Task description – Consider the entries below. Count the lines holding the string "binding" and state the number only.

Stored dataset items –
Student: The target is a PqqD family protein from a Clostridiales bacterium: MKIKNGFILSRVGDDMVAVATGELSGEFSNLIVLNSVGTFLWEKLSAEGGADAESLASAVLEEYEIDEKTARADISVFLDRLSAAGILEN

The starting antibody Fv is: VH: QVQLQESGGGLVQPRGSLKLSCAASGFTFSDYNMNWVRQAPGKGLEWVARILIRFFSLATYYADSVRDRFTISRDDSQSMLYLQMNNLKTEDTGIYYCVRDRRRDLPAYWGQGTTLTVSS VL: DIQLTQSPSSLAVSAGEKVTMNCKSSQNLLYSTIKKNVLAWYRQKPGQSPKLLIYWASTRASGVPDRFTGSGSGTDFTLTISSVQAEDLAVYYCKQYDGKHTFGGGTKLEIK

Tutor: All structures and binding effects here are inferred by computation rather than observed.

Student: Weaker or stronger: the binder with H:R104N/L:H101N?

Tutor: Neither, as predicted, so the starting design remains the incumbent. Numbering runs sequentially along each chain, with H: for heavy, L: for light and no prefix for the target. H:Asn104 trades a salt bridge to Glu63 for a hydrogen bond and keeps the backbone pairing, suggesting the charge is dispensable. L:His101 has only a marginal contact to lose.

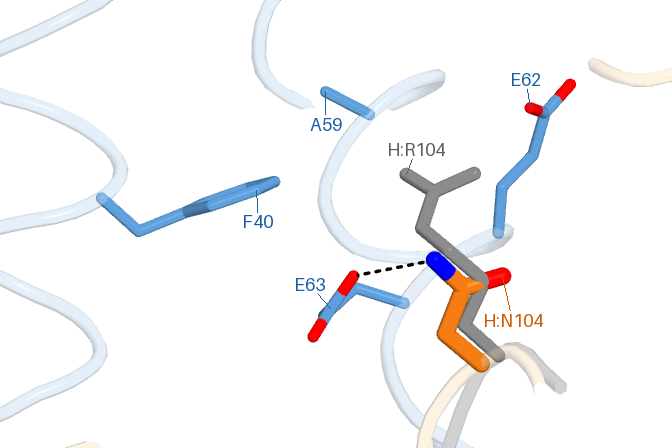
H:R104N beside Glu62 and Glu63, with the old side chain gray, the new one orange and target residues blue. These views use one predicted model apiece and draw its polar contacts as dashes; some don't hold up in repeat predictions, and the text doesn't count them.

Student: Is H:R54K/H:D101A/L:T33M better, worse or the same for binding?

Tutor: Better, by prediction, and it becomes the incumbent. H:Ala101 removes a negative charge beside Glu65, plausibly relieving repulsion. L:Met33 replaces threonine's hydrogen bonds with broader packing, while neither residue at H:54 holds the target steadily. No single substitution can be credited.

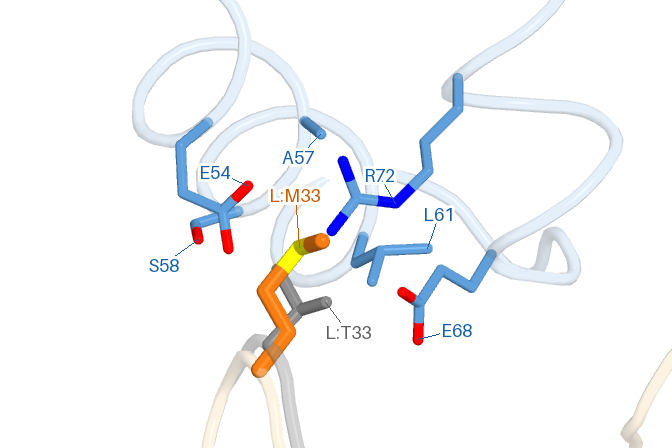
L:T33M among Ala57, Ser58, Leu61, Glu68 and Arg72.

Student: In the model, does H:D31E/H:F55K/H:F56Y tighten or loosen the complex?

Response – 2